Bezeichnend dafür, dass sich der Lebensmittelpunkt des Bf nunmehr in der S. befindet, ist die vom Bf auf seiner Beschwerde angegebene steirische Adresse.
Die Bezirkshauptmannschaft Freistadt ist daher zu Recht davon ausgegangen, dass der Bf die persönlichen Voraussetzungen des § 4 Oö. BMSG nicht erfüllt hat, da der gewöhnliche Aufenthalt des Bf derzeit nicht in Oberösterreich ist. Die belangte Behörde hat daher zu Recht seinen Antrag abgewiesen. In diesem Sinne war auch die Beschwerde als unbegründet abzuweisen und der Bescheid der belangten Behörde zu bestätigen.
Der Bf wird aber darauf hingewiesen, dass eine neuerliche Antragstellung mög-lich ist, sofern sich seine Lebensumstände ändern.
IV. Unzulässigkeit der ordentlichen Revision:
Die ordentliche Revision ist unzulässig, da keine Rechtsfrage im Sinne des
Art. 133 Abs. 4 B-VG zu beurteilen war, der grundsätzliche Bedeutung zukommt. Weder weicht die gegenständliche Entscheidung von der bisherigen Rechtsprechung des Verwaltungsgerichtshofes ab, noch fehlt es an einer Rechtsprechung. Weiters ist die dazu vorliegende Rechtsprechung des Verwaltungsgerichtshofes auch nicht als uneinheitlich zu beurteilen. Ebenfalls liegen keine sonstigen Hinweise auf eine grundsätzliche Bedeutung der zu lösenden Rechtsfrage vor.

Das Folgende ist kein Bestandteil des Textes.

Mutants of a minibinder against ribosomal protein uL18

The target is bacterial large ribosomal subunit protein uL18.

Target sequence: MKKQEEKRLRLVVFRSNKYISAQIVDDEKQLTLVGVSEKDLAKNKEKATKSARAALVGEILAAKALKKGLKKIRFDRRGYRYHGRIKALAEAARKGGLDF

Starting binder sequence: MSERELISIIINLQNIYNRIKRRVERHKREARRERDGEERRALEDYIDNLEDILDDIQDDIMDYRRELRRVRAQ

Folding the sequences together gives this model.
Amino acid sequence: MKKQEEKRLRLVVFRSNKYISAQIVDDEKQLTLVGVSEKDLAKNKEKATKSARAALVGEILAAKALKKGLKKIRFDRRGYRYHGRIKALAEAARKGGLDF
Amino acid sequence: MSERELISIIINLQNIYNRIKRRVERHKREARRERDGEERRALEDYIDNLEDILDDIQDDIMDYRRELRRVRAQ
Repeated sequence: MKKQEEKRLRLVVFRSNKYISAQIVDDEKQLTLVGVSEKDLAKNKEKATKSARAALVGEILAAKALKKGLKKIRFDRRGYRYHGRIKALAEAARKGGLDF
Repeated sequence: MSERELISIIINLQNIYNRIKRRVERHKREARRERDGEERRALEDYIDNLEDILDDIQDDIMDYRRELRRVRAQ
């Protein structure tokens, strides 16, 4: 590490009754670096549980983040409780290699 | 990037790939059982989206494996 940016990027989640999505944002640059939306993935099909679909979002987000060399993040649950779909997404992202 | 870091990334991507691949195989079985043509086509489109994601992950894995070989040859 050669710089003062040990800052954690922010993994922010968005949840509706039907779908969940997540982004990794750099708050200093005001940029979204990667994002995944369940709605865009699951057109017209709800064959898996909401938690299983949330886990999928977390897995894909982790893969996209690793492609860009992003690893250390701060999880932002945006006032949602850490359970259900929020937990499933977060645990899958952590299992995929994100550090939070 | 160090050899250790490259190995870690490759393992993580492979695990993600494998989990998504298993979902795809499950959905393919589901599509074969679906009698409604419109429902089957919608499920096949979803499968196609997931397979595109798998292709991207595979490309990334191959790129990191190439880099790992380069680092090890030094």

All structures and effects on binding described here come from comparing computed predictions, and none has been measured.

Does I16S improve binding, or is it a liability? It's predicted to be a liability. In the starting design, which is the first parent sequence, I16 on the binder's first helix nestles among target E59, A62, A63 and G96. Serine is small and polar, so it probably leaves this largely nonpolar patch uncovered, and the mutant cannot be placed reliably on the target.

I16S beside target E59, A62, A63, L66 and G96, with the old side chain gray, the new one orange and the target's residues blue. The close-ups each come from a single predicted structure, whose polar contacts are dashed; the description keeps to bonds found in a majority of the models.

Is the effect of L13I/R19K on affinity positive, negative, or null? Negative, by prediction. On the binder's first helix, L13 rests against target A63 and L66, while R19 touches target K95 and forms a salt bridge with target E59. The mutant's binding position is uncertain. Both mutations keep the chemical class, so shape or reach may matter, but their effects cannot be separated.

R e c h t s m i t t e l b e l e h r u n g
Gegen dieses Erkenntnis besteht innerhalb von sechs Wochen ab dem Tag der Zustellung die Möglichkeit der Erhebung einer Beschwerde beim Verfassungsgerichtshof und/oder einer außerordentlichen Revision beim Verwaltungsgerichtshof. Eine Beschwerde an den Verfassungsgerichtshof ist unmittelbar bei diesem einzubringen, eine Revision an den Verwaltungsgerichtshof beim Landesverwaltungsgericht Oberösterreich. Die Abfassung und die Einbringung einer Beschwerde bzw. einer Revision müssen durch einen bevollmächtigten Rechtsanwalt bzw. eine bevollmächtigte Rechtsanwältin erfolgen. Für die Beschwerde bzw. Revision ist eine Eingabegebühr von je 240.- Euro zu entrichten.